After the arrival of a mysterious motorcyclist Tom Smith (Turner), the peace of a desert town is shattered by gruesome murders. A detective (John Ramsden) investigates the case, helped by Father John (John Huff), a priest who is certain the killings are the work of a werewolf, leading the two of them to uncover several clues that connect events from a majority of the latter part of the series.

===The Howling: Reborn (2011)===

The Howling: Reborn was directed by Joe Nimziki. The film stars Landon Liboiron, Lindsey Shaw and Ivana Miličević. The story is credited to the novel The Howling II. A teenage outcast named Will Kidman (Liboiron) discovers he is a werewolf and must battle a pack of the brutal creatures when they threaten him and his new girlfriend Eliana Wynter (Shaw).

===Future===
In May 2015, Emaji Entertainment obtained the rights to remake the original 1981 film. In 2020, Andy Muschietti was hired to direct a remake.

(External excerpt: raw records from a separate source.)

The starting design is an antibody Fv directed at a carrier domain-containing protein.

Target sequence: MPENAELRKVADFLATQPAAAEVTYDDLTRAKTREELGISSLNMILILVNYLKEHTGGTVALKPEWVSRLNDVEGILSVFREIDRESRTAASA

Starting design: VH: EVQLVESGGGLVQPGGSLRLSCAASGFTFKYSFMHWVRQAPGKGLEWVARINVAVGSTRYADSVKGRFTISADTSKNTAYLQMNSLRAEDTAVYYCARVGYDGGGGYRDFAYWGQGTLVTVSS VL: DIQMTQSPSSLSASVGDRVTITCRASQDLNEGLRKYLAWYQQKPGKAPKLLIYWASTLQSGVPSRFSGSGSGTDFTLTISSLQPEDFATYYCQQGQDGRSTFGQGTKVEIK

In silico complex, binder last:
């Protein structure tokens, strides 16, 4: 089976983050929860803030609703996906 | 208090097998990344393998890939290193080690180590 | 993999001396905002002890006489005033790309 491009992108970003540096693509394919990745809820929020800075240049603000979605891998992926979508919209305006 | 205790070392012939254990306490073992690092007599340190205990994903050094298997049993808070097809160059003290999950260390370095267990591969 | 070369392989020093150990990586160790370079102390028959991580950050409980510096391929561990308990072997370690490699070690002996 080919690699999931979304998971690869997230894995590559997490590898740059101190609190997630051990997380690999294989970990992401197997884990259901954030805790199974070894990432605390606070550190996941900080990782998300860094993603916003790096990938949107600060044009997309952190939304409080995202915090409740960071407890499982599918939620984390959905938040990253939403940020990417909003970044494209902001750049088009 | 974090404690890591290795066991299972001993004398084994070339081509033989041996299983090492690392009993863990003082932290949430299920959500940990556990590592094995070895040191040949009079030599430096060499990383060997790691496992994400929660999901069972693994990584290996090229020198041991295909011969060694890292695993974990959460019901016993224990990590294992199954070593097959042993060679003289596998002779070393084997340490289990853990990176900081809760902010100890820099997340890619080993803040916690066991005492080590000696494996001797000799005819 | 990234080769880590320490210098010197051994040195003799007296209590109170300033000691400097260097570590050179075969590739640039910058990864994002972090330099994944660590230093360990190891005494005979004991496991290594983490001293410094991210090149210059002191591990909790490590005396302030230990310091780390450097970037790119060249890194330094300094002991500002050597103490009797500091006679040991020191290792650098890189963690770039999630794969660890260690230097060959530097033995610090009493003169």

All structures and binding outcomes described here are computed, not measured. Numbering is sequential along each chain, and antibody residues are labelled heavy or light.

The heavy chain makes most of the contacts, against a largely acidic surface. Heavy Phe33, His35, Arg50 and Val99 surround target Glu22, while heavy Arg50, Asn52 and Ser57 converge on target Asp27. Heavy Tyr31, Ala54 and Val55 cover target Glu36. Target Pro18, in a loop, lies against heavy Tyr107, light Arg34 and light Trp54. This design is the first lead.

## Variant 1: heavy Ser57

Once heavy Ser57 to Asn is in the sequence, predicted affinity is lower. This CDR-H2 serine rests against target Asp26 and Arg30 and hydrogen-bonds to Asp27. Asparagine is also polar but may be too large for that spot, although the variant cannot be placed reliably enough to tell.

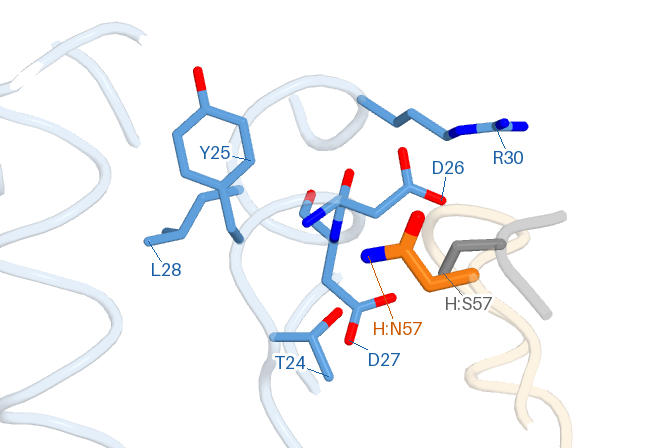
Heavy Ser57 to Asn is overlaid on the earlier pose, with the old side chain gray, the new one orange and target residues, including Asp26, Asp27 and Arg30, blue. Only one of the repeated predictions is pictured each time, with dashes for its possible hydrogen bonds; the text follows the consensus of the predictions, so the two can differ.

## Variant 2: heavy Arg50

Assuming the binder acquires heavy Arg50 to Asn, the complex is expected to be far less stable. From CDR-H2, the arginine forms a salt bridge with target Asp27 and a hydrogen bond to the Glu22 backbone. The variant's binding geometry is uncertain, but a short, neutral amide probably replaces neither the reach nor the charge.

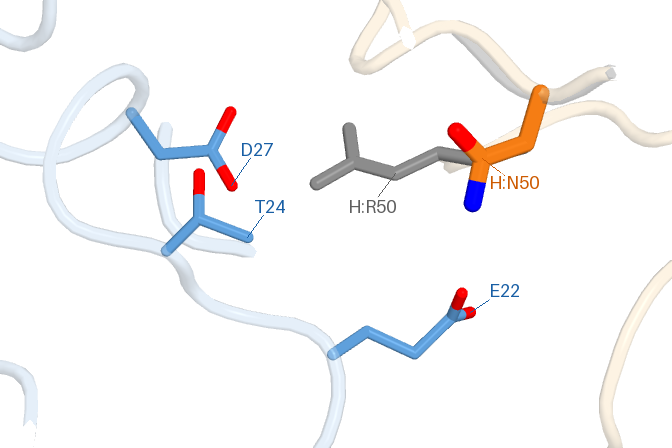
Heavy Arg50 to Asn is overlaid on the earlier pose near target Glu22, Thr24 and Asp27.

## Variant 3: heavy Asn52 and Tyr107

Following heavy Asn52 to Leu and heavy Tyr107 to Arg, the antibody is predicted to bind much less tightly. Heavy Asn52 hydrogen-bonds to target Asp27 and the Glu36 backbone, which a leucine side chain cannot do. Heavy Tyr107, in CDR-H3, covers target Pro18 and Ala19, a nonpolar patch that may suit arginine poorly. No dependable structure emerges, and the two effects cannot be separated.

At CinemaCon 2026, StudioCanal announced that a rebooted version of The Howling was officially in development.

==Reception==

===Critical and public response===

| Year | Film | Rotten Tomatoes |
|---|---|---|
| 1981 | The Howling | 76% (45 reviews) |
| 1985 | Howling II: Your Sister Is a Werewolf | 29% (14 reviews) |
| 1987 | Howling III | 23% (13 reviews) |
| 1988 | Howling IV: The Original Nightmare | N/A |
| 1989 | Howling V: The Rebirth | N/A |
| 1991 | Howling VI: The Freaks | N/A |
| 1995 | Howling: New Moon Rising | N/A |
| 2011 | The Howling: Reborn | 17% (6 reviews) |

==Comic book==
A sequel comic book titled The Howling: Revenge of the Werewolf Queen was released in 2017, with events set weeks after the end of the first film. The comic book centers on Chris Halloran, who has been charged with the murder of Karen White, and is determined to prove the existence of werewolves to establish his defense.